AJHA is always smaller than AEJMC and focuses precisely on history. I missed the chats in the halls, the adventures to shopping or historical sites, the meals with lively conversations, and the laughing with people I enjoy. Still, the online AJHA provided lots of opportunity for me to check in briefly using chat bubbles with friends and to hear the voices of many historians I admire.

I really enjoyed seeing my friends and colleagues at AJHA even virtually. I did not feel as isolated here in Toledo when I participated in the conferences and training workshops this summer. The papers introduced me to the current tides of historical thinking in our field. I noticed a lot of biography, which is not unusual. I liked the critiques of these journalism trailblazers’ support of racism through negative portrayals of people of color based on emotions and assumptions far more than facts. If we do not notice the mistakes we made in the past, we probably are condemned to repeat them.

Because I hosted four days of programming for the UToledo Banned Books Coalition on Zoom, Facebook, and YouTube in conjunction with the American Library Association’s Banned Books Week from Monday through Thursday of the week of the AJHA conference, I was exhausted and ready to relax by Friday morning. I liked seeing people I respect present lively papers, and I was grateful that the timing worked out so that I could fulfill my freedom of expression commitments and also attend the AJHA convention.

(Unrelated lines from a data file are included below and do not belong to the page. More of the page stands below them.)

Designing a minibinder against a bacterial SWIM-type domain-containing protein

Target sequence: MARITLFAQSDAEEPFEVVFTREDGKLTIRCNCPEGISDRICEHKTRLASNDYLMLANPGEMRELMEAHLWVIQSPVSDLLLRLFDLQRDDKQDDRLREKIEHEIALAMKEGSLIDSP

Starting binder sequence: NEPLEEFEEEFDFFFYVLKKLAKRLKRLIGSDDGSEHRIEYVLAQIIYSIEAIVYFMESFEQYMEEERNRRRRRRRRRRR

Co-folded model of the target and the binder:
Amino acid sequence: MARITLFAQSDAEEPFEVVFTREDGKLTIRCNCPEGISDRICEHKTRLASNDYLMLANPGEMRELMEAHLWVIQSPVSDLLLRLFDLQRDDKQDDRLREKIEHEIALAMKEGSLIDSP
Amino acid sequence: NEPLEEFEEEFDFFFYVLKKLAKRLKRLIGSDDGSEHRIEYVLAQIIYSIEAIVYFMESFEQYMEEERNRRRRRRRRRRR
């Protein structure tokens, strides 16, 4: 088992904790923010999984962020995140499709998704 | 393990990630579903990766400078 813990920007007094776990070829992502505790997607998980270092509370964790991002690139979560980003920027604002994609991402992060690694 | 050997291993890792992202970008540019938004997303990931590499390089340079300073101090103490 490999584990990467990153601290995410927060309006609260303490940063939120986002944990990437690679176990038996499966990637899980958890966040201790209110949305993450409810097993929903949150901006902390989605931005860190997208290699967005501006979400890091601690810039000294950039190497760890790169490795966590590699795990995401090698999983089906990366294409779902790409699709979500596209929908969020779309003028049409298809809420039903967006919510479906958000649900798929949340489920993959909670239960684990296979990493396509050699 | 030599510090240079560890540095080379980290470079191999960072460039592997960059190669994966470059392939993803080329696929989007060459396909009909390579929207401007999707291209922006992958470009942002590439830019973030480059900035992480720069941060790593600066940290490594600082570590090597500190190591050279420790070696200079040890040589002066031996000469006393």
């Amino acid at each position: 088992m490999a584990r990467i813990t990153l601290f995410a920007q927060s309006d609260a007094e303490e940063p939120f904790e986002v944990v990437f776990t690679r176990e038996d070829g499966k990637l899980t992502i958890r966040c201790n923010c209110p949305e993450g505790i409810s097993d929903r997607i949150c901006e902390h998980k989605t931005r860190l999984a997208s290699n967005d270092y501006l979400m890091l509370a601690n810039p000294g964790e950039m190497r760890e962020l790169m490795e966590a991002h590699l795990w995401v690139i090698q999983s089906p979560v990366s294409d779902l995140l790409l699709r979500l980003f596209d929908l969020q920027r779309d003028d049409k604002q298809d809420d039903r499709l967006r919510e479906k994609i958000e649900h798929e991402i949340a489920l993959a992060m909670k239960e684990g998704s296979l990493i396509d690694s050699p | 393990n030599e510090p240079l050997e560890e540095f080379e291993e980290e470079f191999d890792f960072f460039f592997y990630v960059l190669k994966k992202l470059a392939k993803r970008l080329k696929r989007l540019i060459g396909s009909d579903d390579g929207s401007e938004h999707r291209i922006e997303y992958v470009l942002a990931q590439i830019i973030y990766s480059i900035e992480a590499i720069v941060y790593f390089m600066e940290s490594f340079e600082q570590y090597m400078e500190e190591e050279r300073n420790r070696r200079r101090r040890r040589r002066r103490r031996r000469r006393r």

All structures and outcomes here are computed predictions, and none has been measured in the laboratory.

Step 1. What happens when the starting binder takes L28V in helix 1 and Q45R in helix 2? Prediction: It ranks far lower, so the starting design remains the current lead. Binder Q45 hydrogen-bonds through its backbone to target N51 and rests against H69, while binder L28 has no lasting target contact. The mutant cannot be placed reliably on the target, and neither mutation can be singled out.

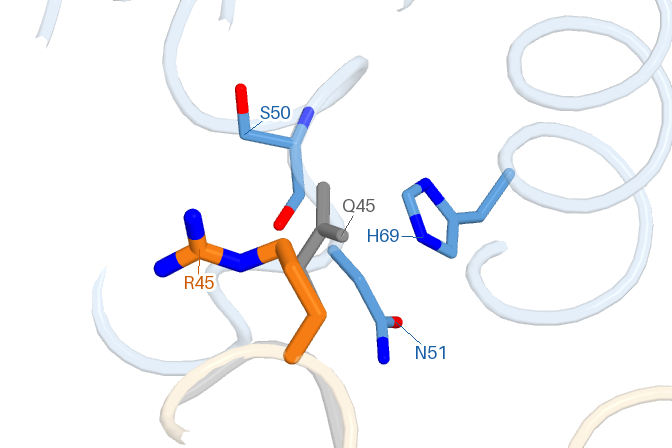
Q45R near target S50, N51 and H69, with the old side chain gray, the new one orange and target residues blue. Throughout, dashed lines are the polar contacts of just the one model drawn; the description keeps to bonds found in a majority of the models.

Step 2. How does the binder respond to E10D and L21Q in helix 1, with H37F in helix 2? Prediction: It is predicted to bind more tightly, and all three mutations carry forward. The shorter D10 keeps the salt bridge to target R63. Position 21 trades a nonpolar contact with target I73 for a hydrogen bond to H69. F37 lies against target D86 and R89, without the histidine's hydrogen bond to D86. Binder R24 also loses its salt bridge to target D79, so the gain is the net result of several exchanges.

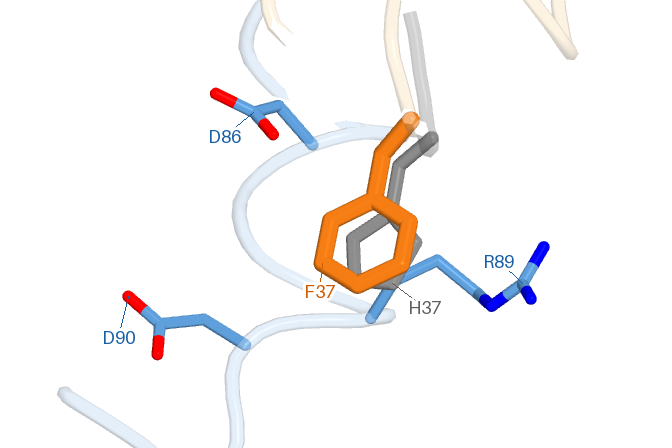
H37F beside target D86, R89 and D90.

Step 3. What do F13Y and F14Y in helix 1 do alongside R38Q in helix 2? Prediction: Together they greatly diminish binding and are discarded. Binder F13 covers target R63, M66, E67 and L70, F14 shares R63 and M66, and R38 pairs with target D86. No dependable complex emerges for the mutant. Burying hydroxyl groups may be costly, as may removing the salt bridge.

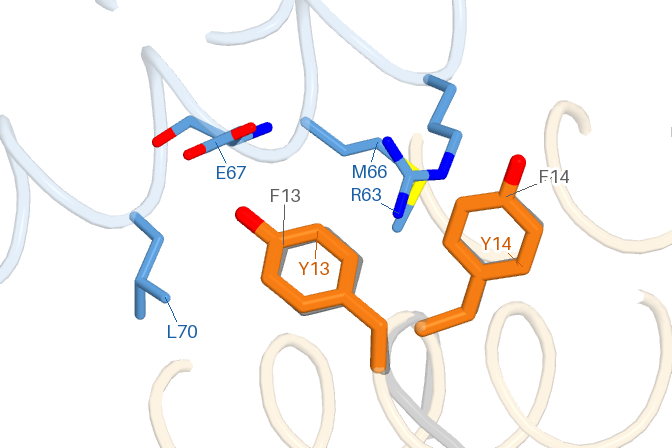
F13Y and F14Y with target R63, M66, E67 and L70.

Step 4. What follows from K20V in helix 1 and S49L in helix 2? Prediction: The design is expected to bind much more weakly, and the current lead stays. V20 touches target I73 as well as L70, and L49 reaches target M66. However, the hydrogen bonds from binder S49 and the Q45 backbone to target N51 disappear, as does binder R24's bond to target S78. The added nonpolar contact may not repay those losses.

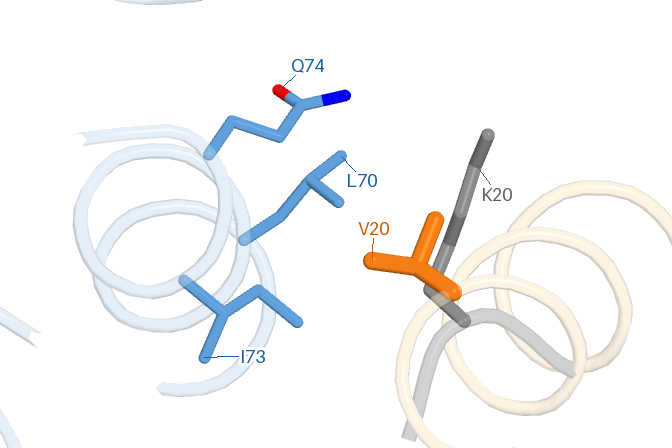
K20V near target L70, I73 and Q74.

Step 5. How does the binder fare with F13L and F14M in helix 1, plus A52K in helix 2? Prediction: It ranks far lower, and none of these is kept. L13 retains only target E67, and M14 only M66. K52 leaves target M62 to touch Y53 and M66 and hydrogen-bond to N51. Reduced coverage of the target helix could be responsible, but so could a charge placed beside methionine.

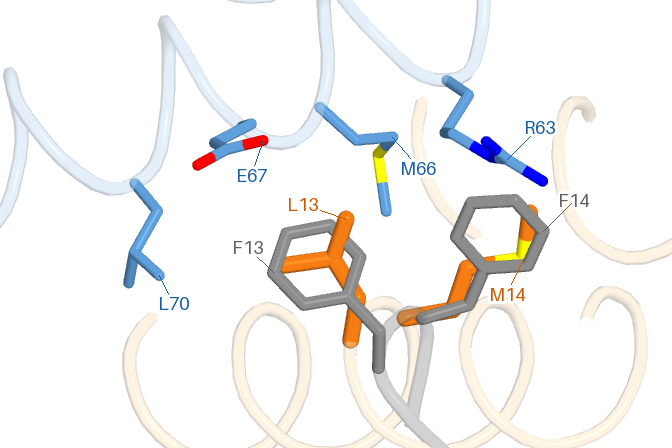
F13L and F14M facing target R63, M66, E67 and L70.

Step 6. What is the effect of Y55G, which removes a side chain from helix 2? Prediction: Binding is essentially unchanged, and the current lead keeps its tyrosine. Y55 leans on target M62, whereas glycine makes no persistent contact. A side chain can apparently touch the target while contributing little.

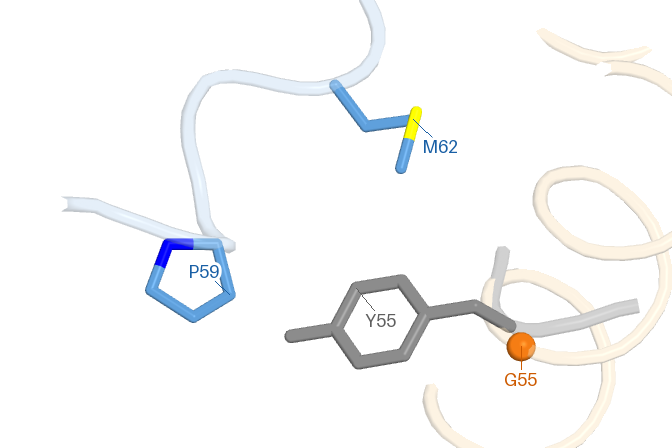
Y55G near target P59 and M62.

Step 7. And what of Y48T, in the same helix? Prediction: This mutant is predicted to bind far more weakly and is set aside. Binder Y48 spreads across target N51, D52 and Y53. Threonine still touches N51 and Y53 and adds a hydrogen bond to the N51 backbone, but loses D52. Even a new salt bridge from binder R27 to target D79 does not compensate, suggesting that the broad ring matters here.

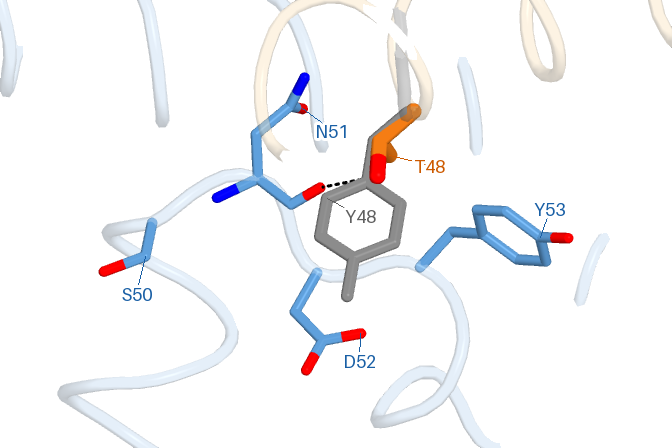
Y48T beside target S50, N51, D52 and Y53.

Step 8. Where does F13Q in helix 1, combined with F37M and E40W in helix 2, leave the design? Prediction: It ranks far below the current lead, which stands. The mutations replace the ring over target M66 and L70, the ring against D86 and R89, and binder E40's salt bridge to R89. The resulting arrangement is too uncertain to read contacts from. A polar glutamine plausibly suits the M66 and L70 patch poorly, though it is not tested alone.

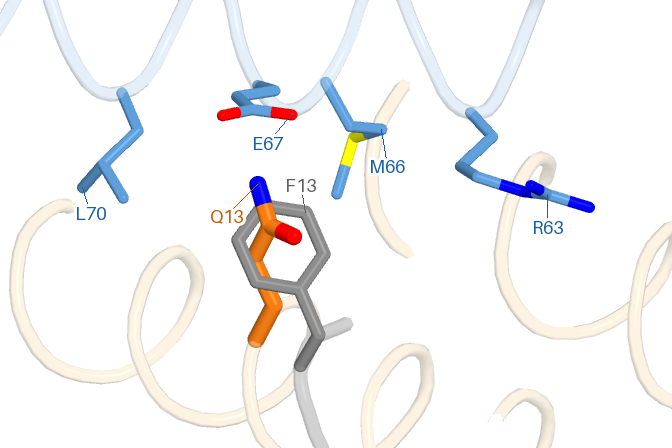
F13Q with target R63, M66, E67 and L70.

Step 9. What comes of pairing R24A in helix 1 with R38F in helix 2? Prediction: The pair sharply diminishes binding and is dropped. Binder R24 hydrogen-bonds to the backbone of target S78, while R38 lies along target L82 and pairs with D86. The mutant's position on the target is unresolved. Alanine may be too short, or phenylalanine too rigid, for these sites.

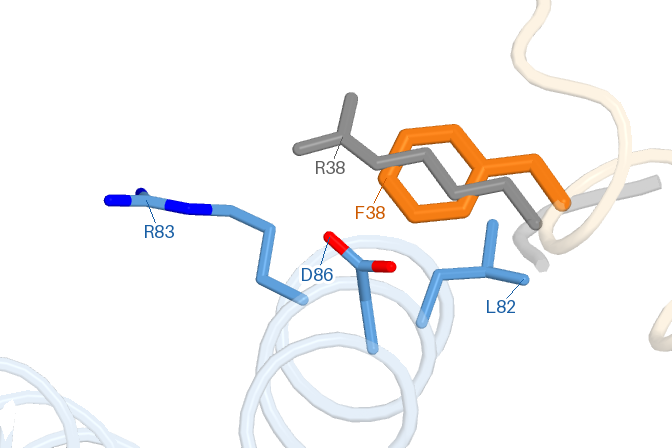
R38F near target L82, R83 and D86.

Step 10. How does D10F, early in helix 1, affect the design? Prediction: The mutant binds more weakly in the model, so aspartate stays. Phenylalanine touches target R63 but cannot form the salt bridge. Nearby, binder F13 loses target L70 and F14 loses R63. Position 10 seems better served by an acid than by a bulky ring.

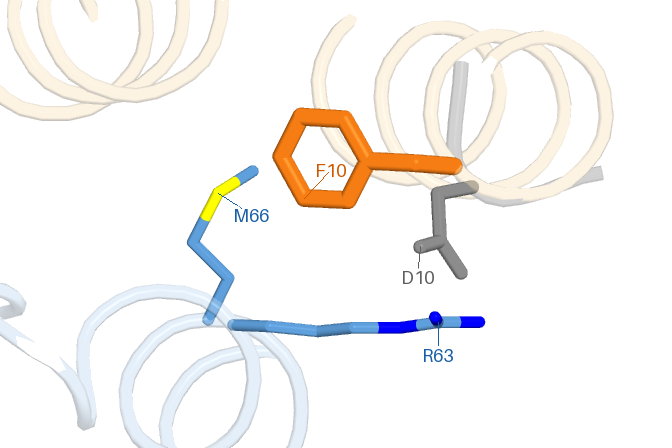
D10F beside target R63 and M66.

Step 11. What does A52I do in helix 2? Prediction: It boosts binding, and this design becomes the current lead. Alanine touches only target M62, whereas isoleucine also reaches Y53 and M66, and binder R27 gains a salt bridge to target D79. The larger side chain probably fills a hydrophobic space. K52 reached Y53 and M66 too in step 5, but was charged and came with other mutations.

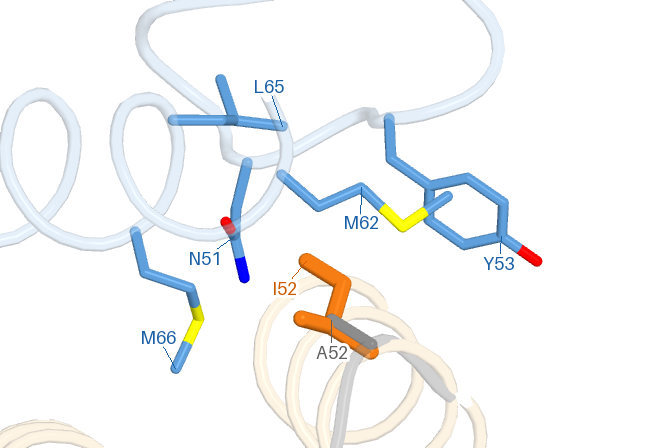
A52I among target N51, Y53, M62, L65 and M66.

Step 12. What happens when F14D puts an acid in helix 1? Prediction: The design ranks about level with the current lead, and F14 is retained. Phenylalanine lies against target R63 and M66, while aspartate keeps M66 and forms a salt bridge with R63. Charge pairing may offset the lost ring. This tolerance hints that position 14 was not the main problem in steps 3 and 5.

Next, in November, I went to the Symposium on the Nineteenth Century Press, the Civil War, and Free Expression. Once again, I heard colleagues present their findings and liked the sense of fellowship that I felt despite the barriers virtual conferences impose. The Symposium welcomes research ventures that push historical inquiry in new directions and raise questions that often result from interdisciplinary study or international inquiry.

The virtual conferences also let me share in honoring those who won awards at all of the conferences. I liked watching them get recognition for their hard work.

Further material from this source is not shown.